By laws both state and federal, subsistence fisheries are mandated a legal priority, but the state has sometimes ignored that. When a weak run of Chinook salmon was forecast for  the Copper River in 2017, the state put limits on subsistence fishermen in river to in order to provide greater fishing opportunity for commercial fishermen off the mouth of the river.

The Board has regularly come under fire for its commercial slant.

“It is contentious,” Johnson admitted.

It has only become more so as Alaska has grown from a territory of 225,000 residents with many commercial fishermen to today’s state of 740,000 with comparatively few commercial fishermen.

A warmer ocean and better salmon management has helped the state grow the salmon harvest from 41 million per year in the 1950s to more than 200 million per year over the last five years, but that hasn’t quieted disputes over who gets to catch them.

A small minority of commercial fishermen harvesting more than 98 percent of the state’s fish and wildlife resources with noncommercial interests getting the scraps inevitably causes resentment.

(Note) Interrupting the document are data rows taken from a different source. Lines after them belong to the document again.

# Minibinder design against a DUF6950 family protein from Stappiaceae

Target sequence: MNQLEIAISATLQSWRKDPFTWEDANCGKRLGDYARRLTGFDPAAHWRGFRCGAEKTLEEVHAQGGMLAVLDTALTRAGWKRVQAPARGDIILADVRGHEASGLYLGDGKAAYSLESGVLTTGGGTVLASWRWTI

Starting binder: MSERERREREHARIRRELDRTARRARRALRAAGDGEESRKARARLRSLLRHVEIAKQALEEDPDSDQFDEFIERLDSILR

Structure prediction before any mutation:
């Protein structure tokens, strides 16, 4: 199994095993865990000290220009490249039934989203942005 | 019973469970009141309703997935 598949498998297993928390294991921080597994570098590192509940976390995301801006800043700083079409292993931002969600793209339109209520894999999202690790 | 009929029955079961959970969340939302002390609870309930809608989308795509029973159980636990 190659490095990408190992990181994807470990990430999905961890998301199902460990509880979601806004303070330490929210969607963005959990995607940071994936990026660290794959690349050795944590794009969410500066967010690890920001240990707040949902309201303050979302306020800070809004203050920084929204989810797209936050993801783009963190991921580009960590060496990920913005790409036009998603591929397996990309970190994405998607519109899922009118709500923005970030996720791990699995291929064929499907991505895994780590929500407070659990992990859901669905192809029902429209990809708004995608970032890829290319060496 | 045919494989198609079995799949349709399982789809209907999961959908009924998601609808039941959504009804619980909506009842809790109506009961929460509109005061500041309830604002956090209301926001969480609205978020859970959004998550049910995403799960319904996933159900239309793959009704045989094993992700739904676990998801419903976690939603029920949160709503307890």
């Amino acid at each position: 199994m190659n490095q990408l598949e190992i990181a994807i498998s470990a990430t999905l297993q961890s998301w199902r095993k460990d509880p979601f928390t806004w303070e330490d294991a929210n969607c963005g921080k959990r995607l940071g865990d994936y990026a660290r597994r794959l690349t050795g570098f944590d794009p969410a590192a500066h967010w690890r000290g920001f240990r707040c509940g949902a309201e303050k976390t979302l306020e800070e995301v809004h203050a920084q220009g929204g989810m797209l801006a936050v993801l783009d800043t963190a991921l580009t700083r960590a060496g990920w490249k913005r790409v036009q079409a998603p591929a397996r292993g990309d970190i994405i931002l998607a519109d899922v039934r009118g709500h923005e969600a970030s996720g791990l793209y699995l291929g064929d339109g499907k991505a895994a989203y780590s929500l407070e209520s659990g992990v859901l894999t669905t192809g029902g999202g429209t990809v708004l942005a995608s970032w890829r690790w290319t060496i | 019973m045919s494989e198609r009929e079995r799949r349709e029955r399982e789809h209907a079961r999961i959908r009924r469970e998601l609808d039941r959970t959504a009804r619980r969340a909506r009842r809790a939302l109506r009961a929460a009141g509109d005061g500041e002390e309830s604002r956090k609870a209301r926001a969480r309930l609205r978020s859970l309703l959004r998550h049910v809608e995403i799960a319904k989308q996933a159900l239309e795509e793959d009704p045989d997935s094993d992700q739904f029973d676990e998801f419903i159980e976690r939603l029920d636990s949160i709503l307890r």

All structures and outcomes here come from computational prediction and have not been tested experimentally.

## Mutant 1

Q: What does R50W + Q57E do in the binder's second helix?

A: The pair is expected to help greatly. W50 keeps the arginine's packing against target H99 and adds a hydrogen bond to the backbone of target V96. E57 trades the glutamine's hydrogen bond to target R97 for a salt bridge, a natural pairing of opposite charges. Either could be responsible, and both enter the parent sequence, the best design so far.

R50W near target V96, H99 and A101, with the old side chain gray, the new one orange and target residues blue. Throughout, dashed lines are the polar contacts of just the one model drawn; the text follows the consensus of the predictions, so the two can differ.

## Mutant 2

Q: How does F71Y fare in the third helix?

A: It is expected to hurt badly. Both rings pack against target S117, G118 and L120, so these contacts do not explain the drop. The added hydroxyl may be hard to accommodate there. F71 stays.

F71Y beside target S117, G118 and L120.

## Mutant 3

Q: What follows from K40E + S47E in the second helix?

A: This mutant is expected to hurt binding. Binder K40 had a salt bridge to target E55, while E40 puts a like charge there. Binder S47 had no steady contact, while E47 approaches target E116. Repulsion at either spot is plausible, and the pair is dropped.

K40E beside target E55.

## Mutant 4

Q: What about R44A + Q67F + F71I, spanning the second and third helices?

A “very small percentage of resources…are being harvested for subsistence and personal use,” Fish and Game’s Meredith Marchioni concluded after analyzing statewide harvests. “Commercial fishing takes 98.3 percent of all harvested resources in Alaska. Subsistence and personal use take 1.1 percent and sport harvest takes 0.6 percent.”

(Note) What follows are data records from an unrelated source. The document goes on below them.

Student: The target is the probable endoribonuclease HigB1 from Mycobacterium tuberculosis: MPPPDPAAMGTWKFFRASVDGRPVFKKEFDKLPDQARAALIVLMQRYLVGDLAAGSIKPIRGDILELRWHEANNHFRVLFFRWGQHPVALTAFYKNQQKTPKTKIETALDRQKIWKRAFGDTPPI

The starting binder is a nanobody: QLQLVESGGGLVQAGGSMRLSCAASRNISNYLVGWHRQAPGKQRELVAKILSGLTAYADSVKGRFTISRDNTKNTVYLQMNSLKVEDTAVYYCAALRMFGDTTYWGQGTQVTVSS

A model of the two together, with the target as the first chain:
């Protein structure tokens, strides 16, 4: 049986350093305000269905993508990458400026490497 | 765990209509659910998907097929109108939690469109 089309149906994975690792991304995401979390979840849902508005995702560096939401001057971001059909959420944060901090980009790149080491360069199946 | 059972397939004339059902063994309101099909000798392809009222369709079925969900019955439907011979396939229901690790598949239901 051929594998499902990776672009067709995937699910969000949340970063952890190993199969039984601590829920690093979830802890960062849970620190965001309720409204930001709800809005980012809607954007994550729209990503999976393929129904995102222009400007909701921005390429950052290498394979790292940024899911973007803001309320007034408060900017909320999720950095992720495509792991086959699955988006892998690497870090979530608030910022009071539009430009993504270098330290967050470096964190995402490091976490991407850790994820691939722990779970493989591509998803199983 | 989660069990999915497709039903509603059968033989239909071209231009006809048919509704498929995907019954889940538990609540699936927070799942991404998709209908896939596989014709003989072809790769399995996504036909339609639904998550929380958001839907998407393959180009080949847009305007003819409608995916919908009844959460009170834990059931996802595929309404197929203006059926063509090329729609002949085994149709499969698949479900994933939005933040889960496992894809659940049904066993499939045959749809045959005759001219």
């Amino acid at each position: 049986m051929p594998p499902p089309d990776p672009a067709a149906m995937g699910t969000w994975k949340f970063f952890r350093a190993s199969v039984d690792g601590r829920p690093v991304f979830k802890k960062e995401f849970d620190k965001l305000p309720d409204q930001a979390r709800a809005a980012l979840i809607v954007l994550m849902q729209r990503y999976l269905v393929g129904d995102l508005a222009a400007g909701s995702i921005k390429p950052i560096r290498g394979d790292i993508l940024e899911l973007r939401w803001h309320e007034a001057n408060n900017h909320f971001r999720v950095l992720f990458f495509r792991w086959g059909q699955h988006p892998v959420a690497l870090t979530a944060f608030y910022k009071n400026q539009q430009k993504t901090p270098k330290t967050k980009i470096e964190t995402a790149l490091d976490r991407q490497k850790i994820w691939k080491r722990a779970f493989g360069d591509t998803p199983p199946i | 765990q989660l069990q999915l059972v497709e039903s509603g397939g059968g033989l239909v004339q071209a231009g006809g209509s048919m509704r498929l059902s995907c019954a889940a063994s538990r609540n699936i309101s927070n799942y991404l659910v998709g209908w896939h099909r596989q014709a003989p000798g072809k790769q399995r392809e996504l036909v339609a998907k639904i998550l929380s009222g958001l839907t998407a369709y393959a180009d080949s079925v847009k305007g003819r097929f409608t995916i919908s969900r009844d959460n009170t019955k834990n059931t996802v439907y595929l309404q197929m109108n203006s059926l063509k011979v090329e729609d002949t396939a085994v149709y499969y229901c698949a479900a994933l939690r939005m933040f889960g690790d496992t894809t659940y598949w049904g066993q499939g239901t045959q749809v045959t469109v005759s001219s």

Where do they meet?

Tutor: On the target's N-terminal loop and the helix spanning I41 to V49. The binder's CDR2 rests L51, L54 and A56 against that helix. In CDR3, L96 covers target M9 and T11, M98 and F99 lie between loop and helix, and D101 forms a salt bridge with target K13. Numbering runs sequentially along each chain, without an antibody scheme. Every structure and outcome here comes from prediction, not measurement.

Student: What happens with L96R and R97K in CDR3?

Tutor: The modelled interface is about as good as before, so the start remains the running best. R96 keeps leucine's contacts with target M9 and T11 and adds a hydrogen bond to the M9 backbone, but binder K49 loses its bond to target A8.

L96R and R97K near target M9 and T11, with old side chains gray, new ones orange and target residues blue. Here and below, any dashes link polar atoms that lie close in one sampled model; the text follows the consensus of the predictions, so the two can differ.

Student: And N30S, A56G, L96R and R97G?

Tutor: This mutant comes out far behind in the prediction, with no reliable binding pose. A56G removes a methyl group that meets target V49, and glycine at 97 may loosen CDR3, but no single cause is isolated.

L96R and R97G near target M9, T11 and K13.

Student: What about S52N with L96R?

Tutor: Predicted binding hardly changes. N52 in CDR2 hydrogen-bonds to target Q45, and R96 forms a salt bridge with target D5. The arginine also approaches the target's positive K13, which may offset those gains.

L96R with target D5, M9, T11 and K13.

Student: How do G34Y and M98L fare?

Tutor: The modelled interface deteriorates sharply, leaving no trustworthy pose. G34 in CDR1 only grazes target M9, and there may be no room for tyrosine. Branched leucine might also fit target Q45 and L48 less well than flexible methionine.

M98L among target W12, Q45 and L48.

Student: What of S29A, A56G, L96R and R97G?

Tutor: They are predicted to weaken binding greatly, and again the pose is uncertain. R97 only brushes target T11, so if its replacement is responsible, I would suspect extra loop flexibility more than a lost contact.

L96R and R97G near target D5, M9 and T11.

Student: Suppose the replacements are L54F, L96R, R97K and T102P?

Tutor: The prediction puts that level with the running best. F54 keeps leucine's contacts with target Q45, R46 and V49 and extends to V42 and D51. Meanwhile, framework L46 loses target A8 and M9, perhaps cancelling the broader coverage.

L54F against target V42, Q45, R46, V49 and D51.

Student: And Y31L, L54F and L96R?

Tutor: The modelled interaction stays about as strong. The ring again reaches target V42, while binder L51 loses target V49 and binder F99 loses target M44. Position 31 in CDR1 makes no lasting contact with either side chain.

Tensions were only heightened by departing Gov. Bill Walker’s naming a former commercial fisherman to head Fish and Game, an agency historically run by biologists trained in the environmental sciences; appointing to the Fish Board the executive director of a Cook Inlet fishing lobby who claimed to be living in Alaska while also living in Montana; and embracing commercial fishermen in the Inlet – the site of the most contentious fishery in the state – to the chagrin of non-commercial fishermen.

Commercial fishermen are now a panic about the election of Republican Mike Dunleavy as the state’s new governor. Dunleavy is a resident of the Matanuska-Susitna Borough, which has for years been warring with Inlet commercial fishermen who intercept hundreds of thousands of salmon bound for tributaries to the Susitna and Matanuska rivers.

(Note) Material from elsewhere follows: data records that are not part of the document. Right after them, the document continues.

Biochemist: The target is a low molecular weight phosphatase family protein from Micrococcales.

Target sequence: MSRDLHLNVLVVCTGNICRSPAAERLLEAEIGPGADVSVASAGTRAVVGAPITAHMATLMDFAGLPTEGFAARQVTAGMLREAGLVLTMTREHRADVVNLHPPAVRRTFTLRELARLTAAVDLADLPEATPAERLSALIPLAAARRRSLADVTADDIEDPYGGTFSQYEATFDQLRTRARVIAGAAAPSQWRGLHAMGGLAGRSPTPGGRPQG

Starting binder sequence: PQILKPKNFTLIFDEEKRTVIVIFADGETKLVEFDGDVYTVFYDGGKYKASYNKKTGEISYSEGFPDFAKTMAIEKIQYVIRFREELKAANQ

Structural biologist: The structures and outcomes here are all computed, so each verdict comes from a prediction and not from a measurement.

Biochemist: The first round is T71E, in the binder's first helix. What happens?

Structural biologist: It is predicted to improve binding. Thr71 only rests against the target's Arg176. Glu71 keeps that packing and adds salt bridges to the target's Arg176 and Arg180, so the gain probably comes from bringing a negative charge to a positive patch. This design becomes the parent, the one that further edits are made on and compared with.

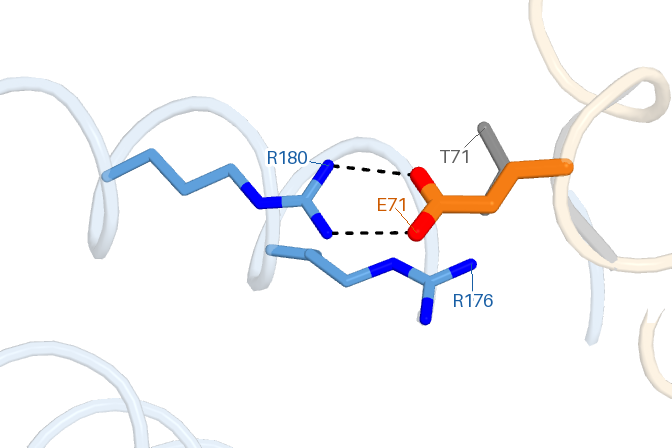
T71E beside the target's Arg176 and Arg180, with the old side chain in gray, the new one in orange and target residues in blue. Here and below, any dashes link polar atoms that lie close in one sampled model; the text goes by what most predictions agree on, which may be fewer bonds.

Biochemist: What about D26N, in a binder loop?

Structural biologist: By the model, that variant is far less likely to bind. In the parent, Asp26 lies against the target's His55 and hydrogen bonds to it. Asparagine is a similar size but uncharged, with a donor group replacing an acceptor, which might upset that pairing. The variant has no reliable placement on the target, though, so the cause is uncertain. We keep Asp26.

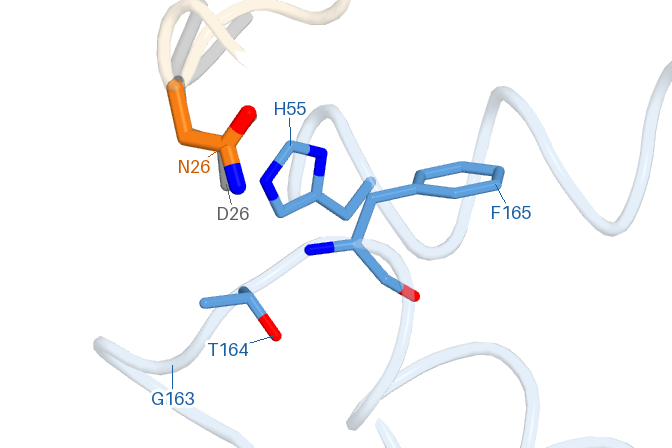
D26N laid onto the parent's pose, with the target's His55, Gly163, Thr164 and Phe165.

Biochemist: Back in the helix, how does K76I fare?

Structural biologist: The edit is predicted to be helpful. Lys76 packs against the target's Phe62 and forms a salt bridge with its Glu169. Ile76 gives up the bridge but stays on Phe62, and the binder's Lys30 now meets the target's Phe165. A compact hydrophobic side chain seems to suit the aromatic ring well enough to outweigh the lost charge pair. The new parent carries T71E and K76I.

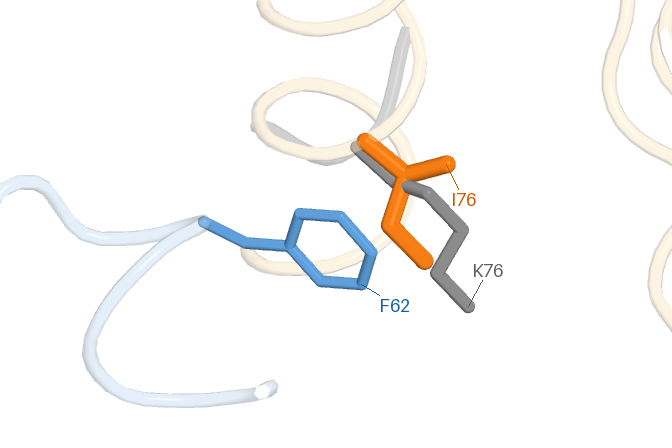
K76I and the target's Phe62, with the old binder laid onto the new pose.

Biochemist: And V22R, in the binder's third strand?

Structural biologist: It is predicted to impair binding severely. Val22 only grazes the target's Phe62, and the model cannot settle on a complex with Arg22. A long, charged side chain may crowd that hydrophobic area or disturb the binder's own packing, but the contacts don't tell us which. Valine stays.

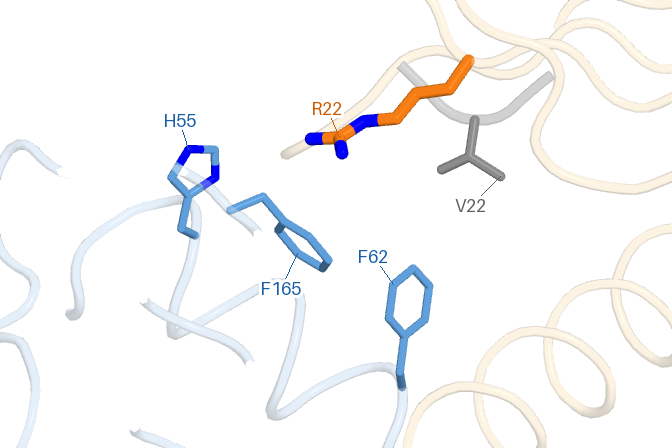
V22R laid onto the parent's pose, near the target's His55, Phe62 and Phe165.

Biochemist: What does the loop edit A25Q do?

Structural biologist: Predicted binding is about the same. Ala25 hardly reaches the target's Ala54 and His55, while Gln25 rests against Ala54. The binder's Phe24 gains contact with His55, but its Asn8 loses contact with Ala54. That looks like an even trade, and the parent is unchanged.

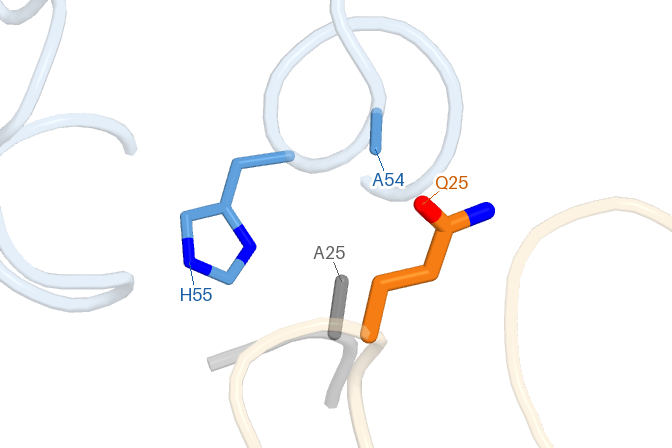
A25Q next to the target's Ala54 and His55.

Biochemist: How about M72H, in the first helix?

Dunleavy angered commercial fishermen when he failed to attend a fisheries debate in Kodiak. And with Walker having set a new standard for gubernatorial messing in salmon management, commercial interest have legitimate concerns to worry, although the battles over salmon in Alaska are largely localized to a few small areas, most notably Cook Inlet.

The Fish Board is a rather unique panel set up by the early Alaska Legislature to try to remove politics from salmon management. Board members are appointed by the governor, but must be approved the Legislature.

Over the years, the Board has had greater or lesser success at working out compromises between various salmon-interests groups, but compromises that satisfy everyone have been hard to come by.